Merrill Lynch has been ordered by the Financial Industry Regulatory Authority to pay more than $8.4 million in restitution to more than 3,000 clients who incurred potentially excessive sales charges related to early rollovers of unit investment trusts (UITs), according to FINRA.
FINRA also fined the firm $3.25 million for failing to reasonably supervise early UIT rollovers, FINRA said Friday.
Merrill neither admitted nor denied the charges but consented to the entry of FINRA's findings. Merrill signed a FINRA letter of acceptance, waiver and consent on June 4. FINRA signed it Friday.

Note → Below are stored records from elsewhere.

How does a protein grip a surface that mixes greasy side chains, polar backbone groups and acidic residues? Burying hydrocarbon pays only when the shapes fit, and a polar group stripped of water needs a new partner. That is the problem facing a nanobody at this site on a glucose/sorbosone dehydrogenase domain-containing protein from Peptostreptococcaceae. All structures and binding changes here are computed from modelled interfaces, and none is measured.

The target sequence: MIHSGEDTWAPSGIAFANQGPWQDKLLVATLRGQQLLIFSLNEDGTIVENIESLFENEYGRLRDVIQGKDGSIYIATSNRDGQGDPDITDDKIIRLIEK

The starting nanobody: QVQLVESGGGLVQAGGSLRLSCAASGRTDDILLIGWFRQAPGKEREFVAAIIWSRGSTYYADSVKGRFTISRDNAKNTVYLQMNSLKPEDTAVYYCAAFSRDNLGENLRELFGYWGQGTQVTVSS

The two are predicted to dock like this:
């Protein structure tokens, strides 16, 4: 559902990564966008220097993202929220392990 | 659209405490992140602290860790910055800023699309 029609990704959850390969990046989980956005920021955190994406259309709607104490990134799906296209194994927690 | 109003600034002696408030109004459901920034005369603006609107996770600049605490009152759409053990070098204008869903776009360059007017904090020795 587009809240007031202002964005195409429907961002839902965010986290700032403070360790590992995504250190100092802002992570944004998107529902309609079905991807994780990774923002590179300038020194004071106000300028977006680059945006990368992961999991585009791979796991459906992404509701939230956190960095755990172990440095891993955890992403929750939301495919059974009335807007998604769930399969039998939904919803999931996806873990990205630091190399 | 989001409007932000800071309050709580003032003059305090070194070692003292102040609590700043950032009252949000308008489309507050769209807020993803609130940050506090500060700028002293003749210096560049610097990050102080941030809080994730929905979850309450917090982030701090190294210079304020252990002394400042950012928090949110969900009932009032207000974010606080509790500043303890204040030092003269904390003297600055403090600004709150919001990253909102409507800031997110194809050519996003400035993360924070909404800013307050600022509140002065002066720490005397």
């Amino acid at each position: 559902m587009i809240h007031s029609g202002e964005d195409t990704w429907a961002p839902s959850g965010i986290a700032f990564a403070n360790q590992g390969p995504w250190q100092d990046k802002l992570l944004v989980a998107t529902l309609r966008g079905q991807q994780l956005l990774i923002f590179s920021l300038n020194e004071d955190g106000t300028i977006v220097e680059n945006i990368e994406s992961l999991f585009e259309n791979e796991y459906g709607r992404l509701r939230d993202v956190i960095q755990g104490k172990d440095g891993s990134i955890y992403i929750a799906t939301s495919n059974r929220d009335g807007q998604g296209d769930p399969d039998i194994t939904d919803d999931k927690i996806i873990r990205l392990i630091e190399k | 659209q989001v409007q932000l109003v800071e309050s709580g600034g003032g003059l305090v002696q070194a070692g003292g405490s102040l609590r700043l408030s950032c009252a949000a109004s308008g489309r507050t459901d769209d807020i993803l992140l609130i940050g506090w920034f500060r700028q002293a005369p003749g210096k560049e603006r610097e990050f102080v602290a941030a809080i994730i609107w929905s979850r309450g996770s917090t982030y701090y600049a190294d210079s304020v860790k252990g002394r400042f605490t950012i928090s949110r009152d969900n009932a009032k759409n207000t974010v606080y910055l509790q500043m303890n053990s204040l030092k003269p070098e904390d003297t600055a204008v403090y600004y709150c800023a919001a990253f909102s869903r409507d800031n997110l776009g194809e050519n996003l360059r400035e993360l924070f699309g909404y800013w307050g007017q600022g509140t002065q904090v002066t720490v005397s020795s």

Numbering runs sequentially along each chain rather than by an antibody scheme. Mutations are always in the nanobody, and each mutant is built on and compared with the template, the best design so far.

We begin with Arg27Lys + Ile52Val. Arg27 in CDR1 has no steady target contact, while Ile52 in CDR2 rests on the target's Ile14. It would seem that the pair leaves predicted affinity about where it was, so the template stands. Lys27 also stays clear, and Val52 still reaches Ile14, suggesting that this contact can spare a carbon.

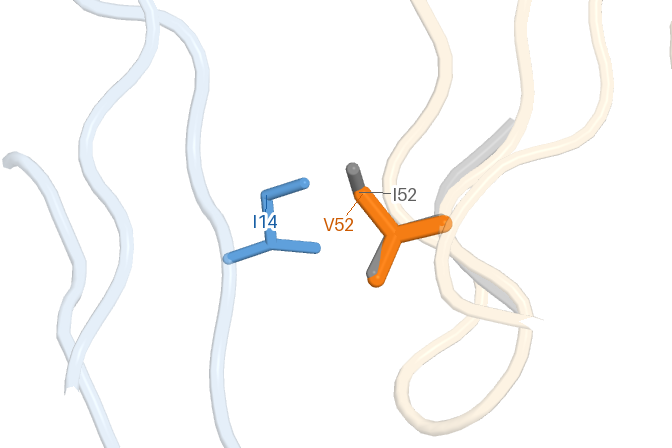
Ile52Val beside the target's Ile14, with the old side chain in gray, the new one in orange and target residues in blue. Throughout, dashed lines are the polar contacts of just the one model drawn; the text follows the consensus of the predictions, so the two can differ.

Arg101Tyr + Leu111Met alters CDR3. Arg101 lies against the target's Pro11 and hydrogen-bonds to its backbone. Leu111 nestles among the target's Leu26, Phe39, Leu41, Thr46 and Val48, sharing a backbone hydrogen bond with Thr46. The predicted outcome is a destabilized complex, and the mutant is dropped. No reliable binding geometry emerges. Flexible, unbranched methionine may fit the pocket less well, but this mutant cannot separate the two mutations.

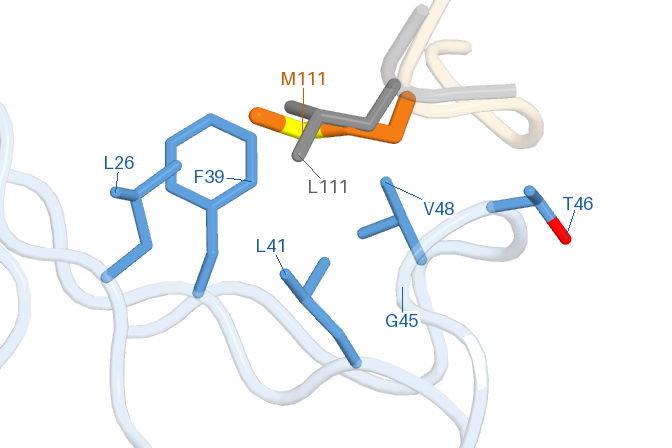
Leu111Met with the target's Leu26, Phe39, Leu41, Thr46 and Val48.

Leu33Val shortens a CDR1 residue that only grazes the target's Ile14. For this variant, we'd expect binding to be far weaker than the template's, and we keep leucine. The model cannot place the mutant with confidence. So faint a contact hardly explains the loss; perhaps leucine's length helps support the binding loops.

"We entered into a settlement to resolve concerns about early rollovers of certain Unit Investment Trusts between 2011 and 2015," Merrill said in a statement provided to ThinkAdvisor. "We have addressed these concerns through enhancements to our supervisory system."
A UIT is an investment company offering investors shares, or "units," in a fixed portfolio of securities in a one-time public offering that ends on a specific maturity date, typically after 15 or 24 months. Therefore, UITs are "generally intended as long-term investments and have sales charges based on their long-term nature, including an initial and deferred sales charge and a creation and development fee," FINRA explained.
A registered representative who recommends that a client sell his or her UIT position before the maturity date and then "rolls over" those funds into a new UIT causes that client to incur increased sales charges over time, raising suitability concerns, according to FINRA.